_The task_: From the data below, copy each line that includes the word "Campylobacterales".

_Source material_:
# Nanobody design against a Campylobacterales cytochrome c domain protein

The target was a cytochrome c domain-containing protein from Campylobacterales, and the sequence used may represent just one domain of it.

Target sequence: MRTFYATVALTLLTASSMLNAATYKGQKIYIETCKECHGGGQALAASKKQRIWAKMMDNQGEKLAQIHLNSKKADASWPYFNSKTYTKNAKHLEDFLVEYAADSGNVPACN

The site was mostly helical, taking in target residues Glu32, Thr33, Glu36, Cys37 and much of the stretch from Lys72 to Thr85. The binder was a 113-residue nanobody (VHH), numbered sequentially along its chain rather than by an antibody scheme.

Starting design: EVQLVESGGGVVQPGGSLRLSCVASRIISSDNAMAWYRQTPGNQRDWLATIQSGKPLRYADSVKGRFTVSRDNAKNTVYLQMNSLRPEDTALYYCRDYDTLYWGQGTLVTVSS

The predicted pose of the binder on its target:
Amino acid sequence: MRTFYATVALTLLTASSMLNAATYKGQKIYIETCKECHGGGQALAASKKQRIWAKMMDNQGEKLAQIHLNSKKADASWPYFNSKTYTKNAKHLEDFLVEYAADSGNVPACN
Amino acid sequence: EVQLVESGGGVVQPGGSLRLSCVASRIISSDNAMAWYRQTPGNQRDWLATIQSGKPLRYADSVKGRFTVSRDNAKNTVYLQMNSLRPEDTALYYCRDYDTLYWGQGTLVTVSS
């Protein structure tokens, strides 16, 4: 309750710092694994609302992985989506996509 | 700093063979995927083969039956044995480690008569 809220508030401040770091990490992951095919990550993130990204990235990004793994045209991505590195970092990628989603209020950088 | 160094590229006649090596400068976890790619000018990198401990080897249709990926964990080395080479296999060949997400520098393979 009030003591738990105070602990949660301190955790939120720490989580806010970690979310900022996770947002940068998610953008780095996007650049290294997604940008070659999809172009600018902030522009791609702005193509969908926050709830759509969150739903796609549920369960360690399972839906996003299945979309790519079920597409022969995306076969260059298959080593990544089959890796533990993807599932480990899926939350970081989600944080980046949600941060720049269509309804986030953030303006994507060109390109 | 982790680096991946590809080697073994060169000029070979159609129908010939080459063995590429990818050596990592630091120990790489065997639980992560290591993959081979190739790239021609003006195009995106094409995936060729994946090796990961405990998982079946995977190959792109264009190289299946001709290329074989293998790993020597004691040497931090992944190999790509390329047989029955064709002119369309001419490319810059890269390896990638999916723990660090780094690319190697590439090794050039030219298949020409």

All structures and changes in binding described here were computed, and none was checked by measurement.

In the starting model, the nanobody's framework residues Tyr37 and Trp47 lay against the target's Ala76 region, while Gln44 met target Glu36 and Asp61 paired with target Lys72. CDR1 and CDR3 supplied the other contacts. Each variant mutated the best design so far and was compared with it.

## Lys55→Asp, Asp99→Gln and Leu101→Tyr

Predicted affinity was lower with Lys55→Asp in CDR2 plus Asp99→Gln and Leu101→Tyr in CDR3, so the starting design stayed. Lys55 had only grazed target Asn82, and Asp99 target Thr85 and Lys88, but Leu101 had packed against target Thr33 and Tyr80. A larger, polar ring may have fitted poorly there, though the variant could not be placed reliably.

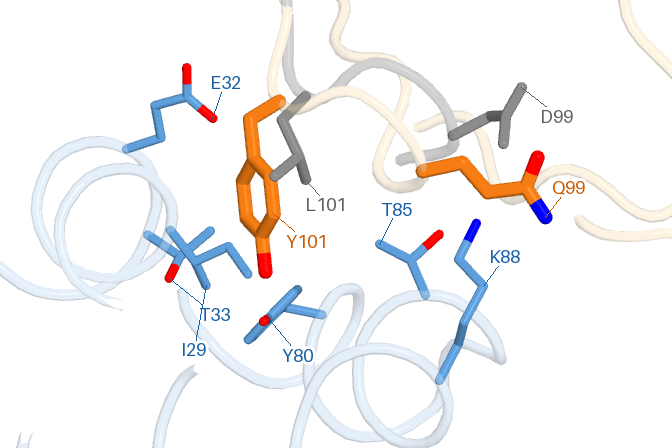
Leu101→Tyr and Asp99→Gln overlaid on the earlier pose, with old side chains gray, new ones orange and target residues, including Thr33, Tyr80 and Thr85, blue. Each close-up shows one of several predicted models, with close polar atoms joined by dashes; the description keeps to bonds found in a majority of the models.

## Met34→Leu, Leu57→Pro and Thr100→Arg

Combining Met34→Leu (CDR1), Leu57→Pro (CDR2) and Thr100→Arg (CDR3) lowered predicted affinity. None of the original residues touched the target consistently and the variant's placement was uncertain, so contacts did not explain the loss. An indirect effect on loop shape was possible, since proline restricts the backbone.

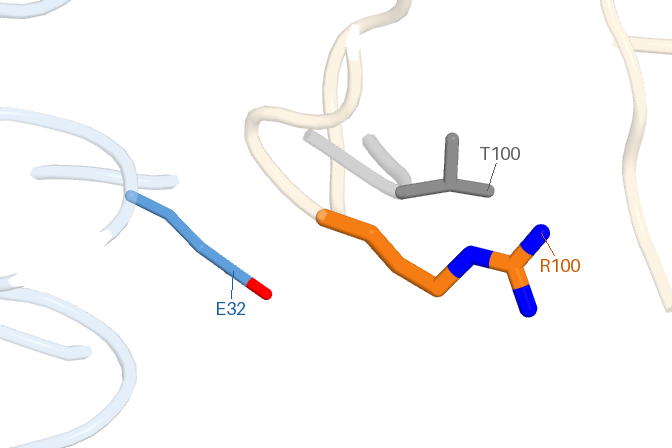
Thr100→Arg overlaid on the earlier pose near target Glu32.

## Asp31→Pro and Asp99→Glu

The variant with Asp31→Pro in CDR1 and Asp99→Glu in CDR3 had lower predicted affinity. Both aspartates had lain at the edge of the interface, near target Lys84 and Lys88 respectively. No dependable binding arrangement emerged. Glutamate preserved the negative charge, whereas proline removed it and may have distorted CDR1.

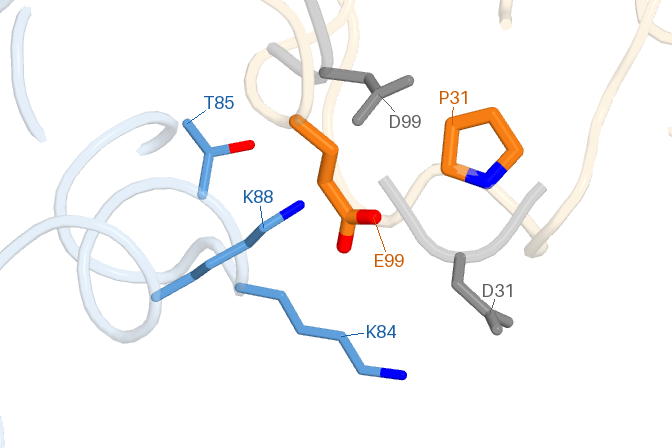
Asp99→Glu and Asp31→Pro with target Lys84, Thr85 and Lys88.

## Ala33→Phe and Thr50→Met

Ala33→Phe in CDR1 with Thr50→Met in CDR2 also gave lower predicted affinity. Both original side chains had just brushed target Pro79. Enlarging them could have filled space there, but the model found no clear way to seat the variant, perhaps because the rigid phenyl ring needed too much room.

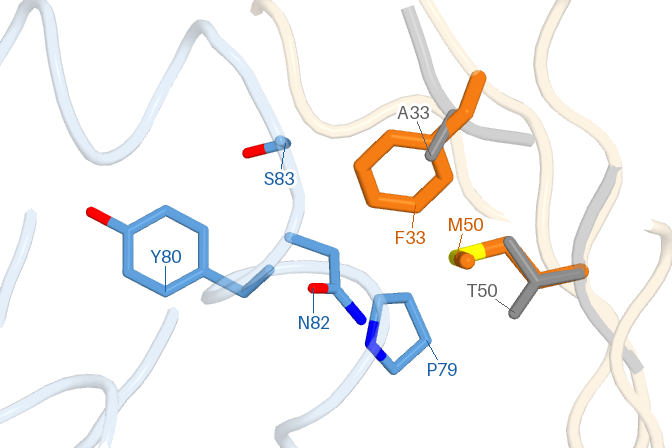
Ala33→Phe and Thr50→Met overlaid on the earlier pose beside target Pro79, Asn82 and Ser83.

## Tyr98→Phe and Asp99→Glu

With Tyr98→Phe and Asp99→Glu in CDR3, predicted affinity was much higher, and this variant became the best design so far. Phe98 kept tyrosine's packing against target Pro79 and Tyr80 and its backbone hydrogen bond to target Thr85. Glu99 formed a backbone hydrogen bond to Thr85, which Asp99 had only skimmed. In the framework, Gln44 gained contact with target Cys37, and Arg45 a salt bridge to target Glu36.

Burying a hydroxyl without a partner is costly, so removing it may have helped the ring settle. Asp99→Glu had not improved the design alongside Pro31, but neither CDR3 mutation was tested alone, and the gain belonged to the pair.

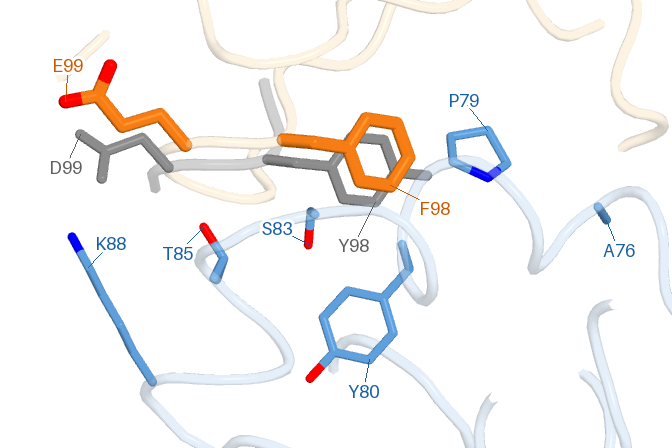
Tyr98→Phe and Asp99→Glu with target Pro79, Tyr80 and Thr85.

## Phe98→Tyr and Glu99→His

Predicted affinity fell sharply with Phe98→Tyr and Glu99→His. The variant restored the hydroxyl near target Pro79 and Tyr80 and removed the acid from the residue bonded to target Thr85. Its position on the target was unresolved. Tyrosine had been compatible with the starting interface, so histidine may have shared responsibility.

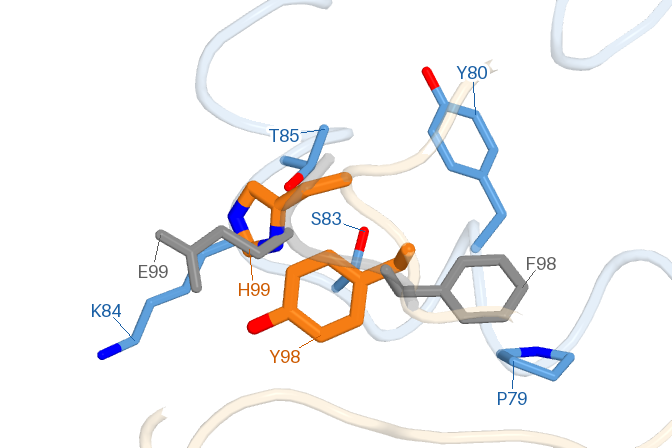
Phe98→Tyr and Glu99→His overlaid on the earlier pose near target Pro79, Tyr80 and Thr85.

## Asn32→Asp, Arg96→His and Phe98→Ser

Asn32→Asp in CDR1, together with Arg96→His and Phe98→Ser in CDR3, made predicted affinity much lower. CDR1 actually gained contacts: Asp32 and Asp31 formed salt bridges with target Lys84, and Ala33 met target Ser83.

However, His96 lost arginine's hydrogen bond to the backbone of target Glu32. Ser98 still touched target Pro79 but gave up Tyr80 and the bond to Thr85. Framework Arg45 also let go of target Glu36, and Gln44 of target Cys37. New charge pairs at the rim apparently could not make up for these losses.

_Solution_:
# Nanobody design against a Campylobacterales cytochrome c domain protein
The target was a cytochrome c domain-containing protein from Campylobacterales, and the sequence used may represent just one domain of it.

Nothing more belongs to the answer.